TAKEAWAY: Know what state law and the association’s governing documents provide as to giving and accepting gifts; get competent legal advice.
The post on Friday 3/31/2023 alerted us that DOL provided new FMLA resources for workers impacted by cancer. When an employee is diagnosed with cancer, employers are often concerned with how to best support the individual throughout treatment. Employees and employers need to know their rights and responsibilities when it comes to medical leave, job duties and other employment issues. So DOL’s Wage and Hour Division recently released new resources – and more as noted in the post. The purpose of the new resources is to point out how involved parties can make use of their rights under the Family and Medical Leave Act (FMLA). The resources include a fact sheet on FMLA leave and when cancer meets FMLA criteria; an overview of workplace protections for individuals living with or impacted by cancer; talking points for employees related to taking time off for cancer-related leave; and more.

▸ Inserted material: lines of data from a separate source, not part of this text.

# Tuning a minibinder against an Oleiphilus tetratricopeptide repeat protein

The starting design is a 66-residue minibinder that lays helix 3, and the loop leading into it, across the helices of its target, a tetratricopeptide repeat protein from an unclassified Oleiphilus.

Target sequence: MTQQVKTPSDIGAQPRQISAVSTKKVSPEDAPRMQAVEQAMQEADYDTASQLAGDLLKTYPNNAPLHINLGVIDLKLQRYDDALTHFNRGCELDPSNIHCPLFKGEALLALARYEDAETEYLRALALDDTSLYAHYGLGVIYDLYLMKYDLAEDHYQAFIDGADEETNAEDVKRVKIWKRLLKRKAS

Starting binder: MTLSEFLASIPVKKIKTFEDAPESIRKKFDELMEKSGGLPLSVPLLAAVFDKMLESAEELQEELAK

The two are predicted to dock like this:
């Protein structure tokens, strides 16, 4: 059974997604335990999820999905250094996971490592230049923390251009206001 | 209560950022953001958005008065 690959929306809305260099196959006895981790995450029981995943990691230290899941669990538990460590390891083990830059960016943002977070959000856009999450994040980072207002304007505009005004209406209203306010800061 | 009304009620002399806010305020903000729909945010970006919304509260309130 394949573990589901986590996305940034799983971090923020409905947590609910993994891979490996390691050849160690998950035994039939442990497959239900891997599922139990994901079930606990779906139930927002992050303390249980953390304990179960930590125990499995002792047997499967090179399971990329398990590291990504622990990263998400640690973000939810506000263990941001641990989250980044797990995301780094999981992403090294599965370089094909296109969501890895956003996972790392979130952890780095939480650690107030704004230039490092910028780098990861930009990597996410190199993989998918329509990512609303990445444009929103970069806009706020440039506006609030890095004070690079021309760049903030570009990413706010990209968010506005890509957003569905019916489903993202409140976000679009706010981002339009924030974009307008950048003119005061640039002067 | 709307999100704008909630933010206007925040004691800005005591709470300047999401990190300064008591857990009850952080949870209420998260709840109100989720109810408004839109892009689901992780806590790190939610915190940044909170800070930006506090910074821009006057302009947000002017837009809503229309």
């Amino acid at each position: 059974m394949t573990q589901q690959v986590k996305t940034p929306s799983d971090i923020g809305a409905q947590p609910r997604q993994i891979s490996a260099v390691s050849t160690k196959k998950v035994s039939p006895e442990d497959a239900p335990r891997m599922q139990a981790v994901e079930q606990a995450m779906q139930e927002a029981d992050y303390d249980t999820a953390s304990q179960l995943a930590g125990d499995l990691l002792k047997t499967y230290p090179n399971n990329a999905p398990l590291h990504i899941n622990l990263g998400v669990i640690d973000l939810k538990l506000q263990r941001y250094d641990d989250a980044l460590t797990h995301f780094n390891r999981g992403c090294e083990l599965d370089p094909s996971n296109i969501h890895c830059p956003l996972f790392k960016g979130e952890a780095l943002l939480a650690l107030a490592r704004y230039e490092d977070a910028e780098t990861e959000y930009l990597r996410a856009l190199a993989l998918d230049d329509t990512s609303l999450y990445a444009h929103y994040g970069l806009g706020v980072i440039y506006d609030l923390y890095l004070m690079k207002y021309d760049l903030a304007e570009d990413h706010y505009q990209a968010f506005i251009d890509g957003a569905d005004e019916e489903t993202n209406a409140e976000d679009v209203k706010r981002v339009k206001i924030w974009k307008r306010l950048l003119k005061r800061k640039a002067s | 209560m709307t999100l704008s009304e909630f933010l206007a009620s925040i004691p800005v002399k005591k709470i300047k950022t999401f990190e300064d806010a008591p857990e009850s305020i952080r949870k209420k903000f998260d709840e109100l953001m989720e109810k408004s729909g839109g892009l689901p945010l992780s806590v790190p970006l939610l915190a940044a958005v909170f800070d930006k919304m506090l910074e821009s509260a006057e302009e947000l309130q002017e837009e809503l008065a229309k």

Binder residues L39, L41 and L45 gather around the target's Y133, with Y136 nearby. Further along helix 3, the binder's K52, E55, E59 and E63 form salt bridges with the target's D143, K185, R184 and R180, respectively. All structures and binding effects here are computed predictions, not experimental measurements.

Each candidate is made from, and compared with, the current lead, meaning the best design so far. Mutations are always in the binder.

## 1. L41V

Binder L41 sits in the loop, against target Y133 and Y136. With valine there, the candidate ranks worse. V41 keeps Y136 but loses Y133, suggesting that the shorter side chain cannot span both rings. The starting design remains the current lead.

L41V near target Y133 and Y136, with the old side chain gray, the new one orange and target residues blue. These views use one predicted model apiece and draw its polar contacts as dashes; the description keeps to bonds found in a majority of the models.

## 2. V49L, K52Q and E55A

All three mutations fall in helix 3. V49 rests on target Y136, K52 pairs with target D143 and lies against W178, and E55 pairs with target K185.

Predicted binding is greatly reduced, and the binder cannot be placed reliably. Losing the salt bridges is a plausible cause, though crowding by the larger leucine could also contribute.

TAKEAWAY: Cancer is but one situation where employers need to know the FMLA; discuss situations with an employment lawyer to ensure you fulfill your legal obligations to employees.
Finally, in the post yesterday 4/1/2023, we learned what to include – and not include – in a termination letter. No, this was NOT an April Fool’s Day joke but something everyone should take seriously. Despite best intentions and attempts, there may come a time when employment must end involuntarily, whether as a result of an employee’s policy violations, misconduct, or subpar performance. Even if not required by law or (collective bargaining or other) contract, there should be something in writing notifying the employee that the work relationship is being terminated, and the wording of that writing can be oh so important. It might make an employee who would otherwise lean to litigation think twice … or not act. If there is an agreement, then the content of the termination letter should track the agreement as discussed in the post.
So what should be in the letter? First, whatever it contains should be professional, clear and accurate. It might (the post says “should” but this author differs and suggests that this piece is something to discuss with an employment lawyer) include the reason for separation and the other things noted in the policy. If the termination is part of a policy that has various steps, it should list the other steps already taken. There are financial items (listed in the post) that are always good to include. The letter should absolutely include a reminder of any confidentiality agreement or other restrictive covenants that continue to apply post-termination. Should the employee sign the letter? See the post.
And what should NOT be in the termination letter? Nothing pointing to discrimination or retaliation. Not too much detail. Perhaps not the reason for separation – see pre-ceding paragraph and the post. Nothing unprofessional and no references to anything illegal (see the post). An example of how including the latter type of language can make an employer liable is in the post.
TAKEAWAY: It might seem like a simple thing, but the termination letter will be evidence in any future lawsuits, so employers should prepare it in such a way as to be legally and factually correct and, hopefully, head off any such suit.